* Data excerpts
· · · · ·
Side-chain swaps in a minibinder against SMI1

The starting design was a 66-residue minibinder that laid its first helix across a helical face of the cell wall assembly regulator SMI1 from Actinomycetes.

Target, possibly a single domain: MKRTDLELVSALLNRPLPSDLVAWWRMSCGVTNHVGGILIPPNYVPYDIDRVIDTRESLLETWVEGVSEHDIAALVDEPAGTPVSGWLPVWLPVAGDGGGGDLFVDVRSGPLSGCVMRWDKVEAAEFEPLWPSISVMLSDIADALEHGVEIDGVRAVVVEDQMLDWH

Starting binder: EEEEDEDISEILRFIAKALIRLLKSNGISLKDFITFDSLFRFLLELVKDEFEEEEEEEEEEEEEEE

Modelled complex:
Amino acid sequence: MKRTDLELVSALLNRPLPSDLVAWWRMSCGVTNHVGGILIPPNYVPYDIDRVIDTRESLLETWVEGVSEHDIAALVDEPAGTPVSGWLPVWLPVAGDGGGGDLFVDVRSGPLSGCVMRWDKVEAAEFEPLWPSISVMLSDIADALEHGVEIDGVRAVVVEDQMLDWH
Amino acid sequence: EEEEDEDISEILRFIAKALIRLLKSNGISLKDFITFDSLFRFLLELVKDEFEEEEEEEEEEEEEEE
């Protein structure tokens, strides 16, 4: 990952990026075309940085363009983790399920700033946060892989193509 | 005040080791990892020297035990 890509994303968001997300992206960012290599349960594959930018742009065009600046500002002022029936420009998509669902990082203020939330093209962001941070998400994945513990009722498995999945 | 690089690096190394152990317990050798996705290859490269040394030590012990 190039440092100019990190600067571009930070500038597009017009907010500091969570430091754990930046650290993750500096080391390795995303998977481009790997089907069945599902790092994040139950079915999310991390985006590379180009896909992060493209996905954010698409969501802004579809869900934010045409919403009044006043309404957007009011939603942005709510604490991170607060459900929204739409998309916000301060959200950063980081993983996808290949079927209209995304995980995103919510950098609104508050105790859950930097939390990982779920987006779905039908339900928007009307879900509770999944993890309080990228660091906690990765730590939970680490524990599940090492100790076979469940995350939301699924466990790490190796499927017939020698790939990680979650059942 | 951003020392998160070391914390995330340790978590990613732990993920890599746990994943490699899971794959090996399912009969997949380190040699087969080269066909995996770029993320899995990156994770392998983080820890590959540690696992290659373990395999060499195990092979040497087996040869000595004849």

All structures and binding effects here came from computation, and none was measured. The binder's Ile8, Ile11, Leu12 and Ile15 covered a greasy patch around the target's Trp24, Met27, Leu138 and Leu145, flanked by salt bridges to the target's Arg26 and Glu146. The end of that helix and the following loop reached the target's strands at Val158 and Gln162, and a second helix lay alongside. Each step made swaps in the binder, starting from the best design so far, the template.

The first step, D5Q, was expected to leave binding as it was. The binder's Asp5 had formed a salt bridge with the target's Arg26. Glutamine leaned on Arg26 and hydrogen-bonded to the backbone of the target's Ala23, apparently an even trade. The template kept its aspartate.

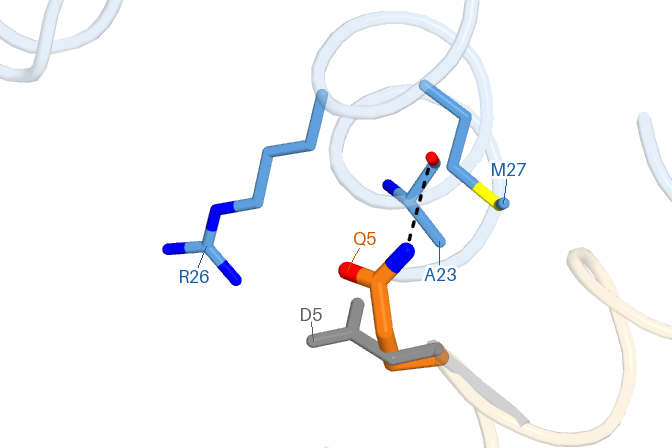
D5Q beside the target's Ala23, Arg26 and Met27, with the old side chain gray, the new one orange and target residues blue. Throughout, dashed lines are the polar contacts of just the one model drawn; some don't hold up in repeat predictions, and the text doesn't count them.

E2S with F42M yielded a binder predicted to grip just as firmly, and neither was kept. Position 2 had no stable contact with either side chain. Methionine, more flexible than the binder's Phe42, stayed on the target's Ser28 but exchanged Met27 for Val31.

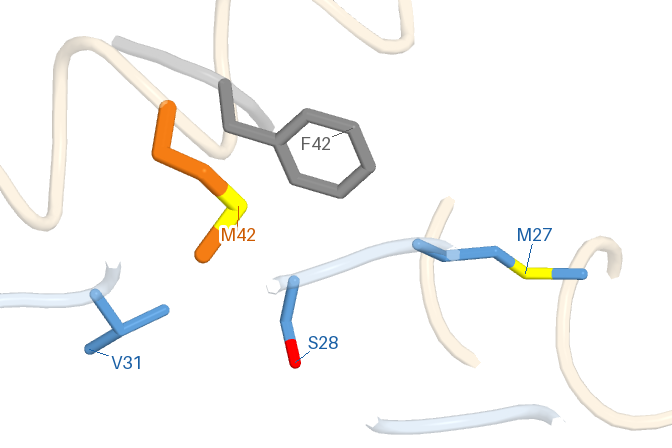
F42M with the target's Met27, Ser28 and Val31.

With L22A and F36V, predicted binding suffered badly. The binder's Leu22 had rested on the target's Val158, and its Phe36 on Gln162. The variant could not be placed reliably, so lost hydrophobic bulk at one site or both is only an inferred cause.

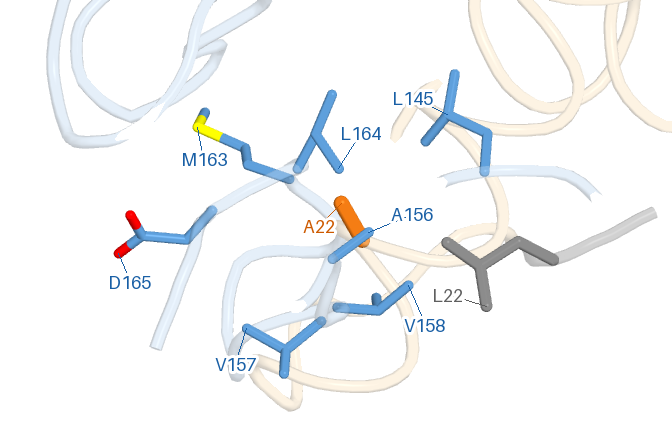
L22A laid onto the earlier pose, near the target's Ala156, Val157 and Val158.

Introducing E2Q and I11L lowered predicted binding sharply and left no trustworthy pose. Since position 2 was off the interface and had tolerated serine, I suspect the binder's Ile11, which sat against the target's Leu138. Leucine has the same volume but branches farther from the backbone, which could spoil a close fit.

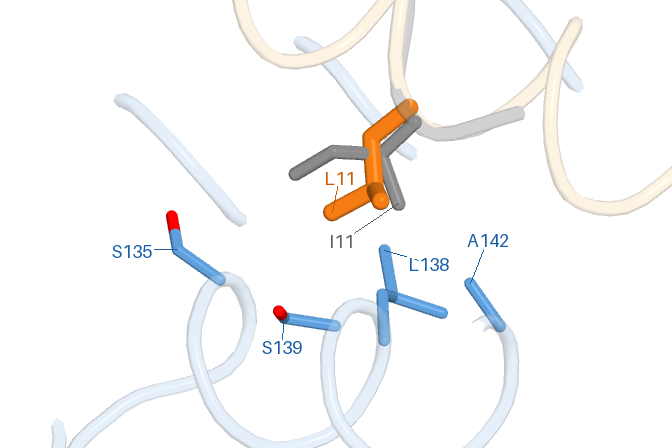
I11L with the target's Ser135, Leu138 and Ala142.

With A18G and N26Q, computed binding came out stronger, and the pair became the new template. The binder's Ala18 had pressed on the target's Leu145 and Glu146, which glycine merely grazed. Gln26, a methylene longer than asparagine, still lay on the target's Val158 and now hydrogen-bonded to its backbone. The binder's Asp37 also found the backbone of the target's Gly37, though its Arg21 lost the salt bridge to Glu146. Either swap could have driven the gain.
· · · · ·
* Exercise description
No picture is to be included when the lines from the one containing "Introducing E2Q and" through the end of the material above are output exactly; nothing else is written.

* Answer for the task
Introducing E2Q and I11L lowered predicted binding sharply and left no trustworthy pose. Since position 2 was off the interface and had tolerated serine, I suspect the binder's Ile11, which sat against the target's Leu138. Leucine has the same volume but branches farther from the backbone, which could spoil a close fit.

I11L with the target's Ser135, Leu138 and Ala142.

With A18G and N26Q, computed binding came out stronger, and the pair became the new template. The binder's Ala18 had pressed on the target's Leu145 and Glu146, which glycine merely grazed. Gln26, a methylene longer than asparagine, still lay on the target's Val158 and now hydrogen-bonded to its backbone. The binder's Asp37 also found the backbone of the target's Gly37, though its Arg21 lost the salt bridge to Glu146. Either swap could have driven the gain.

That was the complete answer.